Without including any pictures, write out all the entries exactly.
==========
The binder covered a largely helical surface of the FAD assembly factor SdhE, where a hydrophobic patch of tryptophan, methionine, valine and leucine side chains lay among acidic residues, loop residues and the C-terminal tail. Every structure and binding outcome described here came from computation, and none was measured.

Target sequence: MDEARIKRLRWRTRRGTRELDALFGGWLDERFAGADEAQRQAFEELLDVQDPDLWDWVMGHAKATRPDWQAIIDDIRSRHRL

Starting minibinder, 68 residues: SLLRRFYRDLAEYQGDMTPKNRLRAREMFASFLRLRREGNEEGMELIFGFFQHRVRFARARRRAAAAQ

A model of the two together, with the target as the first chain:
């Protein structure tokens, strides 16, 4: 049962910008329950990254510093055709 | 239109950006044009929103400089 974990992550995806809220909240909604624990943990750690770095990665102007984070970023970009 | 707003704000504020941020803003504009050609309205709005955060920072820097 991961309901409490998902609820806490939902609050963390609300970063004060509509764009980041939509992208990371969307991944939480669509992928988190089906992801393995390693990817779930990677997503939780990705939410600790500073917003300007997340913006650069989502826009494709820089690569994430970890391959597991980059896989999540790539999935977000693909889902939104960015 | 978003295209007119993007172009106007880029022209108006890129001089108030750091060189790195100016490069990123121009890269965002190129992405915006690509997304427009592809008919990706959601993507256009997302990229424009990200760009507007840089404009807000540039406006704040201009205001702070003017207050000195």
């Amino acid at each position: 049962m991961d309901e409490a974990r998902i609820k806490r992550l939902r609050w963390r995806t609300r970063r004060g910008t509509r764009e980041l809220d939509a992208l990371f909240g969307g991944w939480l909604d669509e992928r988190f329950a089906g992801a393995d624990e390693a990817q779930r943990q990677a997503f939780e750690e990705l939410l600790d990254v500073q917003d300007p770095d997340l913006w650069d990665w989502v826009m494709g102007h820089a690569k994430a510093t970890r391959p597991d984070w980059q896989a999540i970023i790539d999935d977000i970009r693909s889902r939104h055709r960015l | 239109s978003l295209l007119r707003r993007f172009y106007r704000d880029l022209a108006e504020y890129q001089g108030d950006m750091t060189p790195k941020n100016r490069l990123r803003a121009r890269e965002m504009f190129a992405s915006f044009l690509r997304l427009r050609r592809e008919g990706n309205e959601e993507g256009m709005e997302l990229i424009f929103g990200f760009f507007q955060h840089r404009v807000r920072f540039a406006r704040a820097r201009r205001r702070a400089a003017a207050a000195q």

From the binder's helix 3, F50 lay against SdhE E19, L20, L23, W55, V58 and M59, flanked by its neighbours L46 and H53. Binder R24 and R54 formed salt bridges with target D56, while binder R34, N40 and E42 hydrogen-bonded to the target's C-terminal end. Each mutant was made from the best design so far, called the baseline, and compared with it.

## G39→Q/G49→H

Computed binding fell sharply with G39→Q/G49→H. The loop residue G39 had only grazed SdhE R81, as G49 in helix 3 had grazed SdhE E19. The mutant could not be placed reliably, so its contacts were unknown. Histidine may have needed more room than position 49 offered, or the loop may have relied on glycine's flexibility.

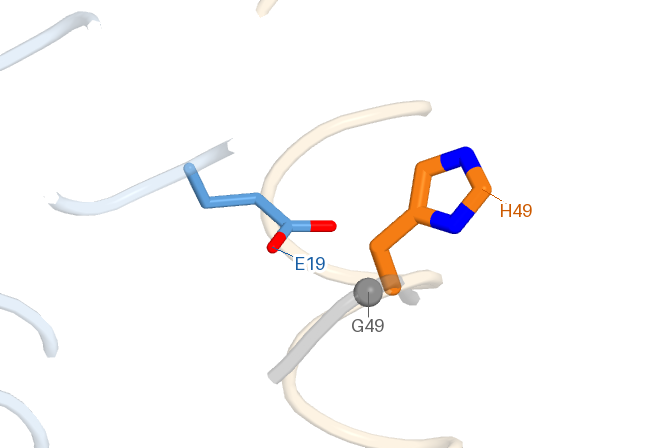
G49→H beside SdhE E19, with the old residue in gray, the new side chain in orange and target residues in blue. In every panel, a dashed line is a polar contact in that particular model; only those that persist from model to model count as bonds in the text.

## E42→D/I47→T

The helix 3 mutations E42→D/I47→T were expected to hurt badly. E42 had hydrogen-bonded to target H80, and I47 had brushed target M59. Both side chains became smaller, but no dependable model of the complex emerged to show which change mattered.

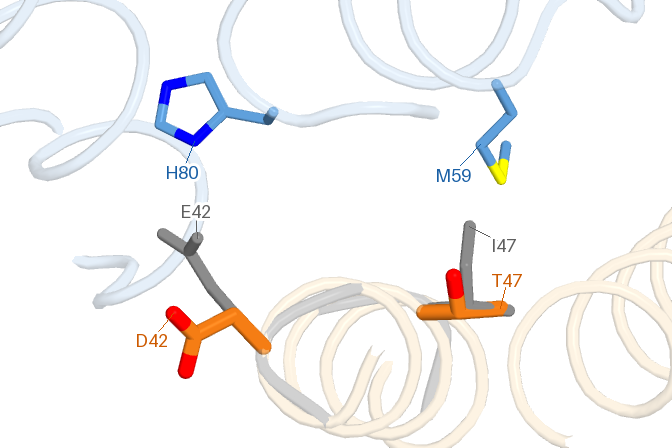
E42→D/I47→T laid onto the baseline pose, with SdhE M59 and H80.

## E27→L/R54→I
==========
▶ Response below:
The binder covered a largely helical surface of the FAD assembly factor SdhE, where a hydrophobic patch of tryptophan, methionine, valine and leucine side chains lay among acidic residues, loop residues and the C-terminal tail. Every structure and binding outcome described here came from computation, and none was measured.

Target sequence: MDEARIKRLRWRTRRGTRELDALFGGWLDERFAGADEAQRQAFEELLDVQDPDLWDWVMGHAKATRPDWQAIIDDIRSRHRL

Starting minibinder, 68 residues: SLLRRFYRDLAEYQGDMTPKNRLRAREMFASFLRLRREGNEEGMELIFGFFQHRVRFARARRRAAAAQ

A model of the two together, with the target as the first chain:
């Protein structure tokens, strides 16, 4: 049962910008329950990254510093055709 | 239109950006044009929103400089 974990992550995806809220909240909604624990943990750690770095990665102007984070970023970009 | 707003704000504020941020803003504009050609309205709005955060920072820097 991961309901409490998902609820806490939902609050963390609300970063004060509509764009980041939509992208990371969307991944939480669509992928988190089906992801393995390693990817779930990677997503939780990705939410600790500073917003300007997340913006650069989502826009494709820089690569994430970890391959597991980059896989999540790539999935977000693909889902939104960015 | 978003295209007119993007172009106007880029022209108006890129001089108030750091060189790195100016490069990123121009890269965002190129992405915006690509997304427009592809008919990706959601993507256009997302990229424009990200760009507007840089404009807000540039406006704040201009205001702070003017207050000195």
């Amino acid at each position: 049962m991961d309901e409490a974990r998902i609820k806490r992550l939902r609050w963390r995806t609300r970063r004060g910008t509509r764009e980041l809220d939509a992208l990371f909240g969307g991944w939480l909604d669509e992928r988190f329950a089906g992801a393995d624990e390693a990817q779930r943990q990677a997503f939780e750690e990705l939410l600790d990254v500073q917003d300007p770095d997340l913006w650069d990665w989502v826009m494709g102007h820089a690569k994430a510093t970890r391959p597991d984070w980059q896989a999540i970023i790539d999935d977000i970009r693909s889902r939104h055709r960015l | 239109s978003l295209l007119r707003r993007f172009y106007r704000d880029l022209a108006e504020y890129q001089g108030d950006m750091t060189p790195k941020n100016r490069l990123r803003a121009r890269e965002m504009f190129a992405s915006f044009l690509r997304l427009r050609r592809e008919g990706n309205e959601e993507g256009m709005e997302l990229i424009f929103g990200f760009f507007q955060h840089r404009v807000r920072f540039a406006r704040a820097r201009r205001r702070a400089a003017a207050a000195q």

From the binder's helix 3, F50 lay against SdhE E19, L20, L23, W55, V58 and M59, flanked by its neighbours L46 and H53. Binder R24 and R54 formed salt bridges with target D56, while binder R34, N40 and E42 hydrogen-bonded to the target's C-terminal end. Each mutant was made from the best design so far, called the baseline, and compared with it.

## G39→Q/G49→H

Computed binding fell sharply with G39→Q/G49→H. The loop residue G39 had only grazed SdhE R81, as G49 in helix 3 had grazed SdhE E19. The mutant could not be placed reliably, so its contacts were unknown. Histidine may have needed more room than position 49 offered, or the loop may have relied on glycine's flexibility.

G49→H beside SdhE E19, with the old residue in gray, the new side chain in orange and target residues in blue. In every panel, a dashed line is a polar contact in that particular model; only those that persist from model to model count as bonds in the text.

## E42→D/I47→T

The helix 3 mutations E42→D/I47→T were expected to hurt badly. E42 had hydrogen-bonded to target H80, and I47 had brushed target M59. Both side chains became smaller, but no dependable model of the complex emerged to show which change mattered.

E42→D/I47→T laid onto the baseline pose, with SdhE M59 and H80.

## E27→L/R54→I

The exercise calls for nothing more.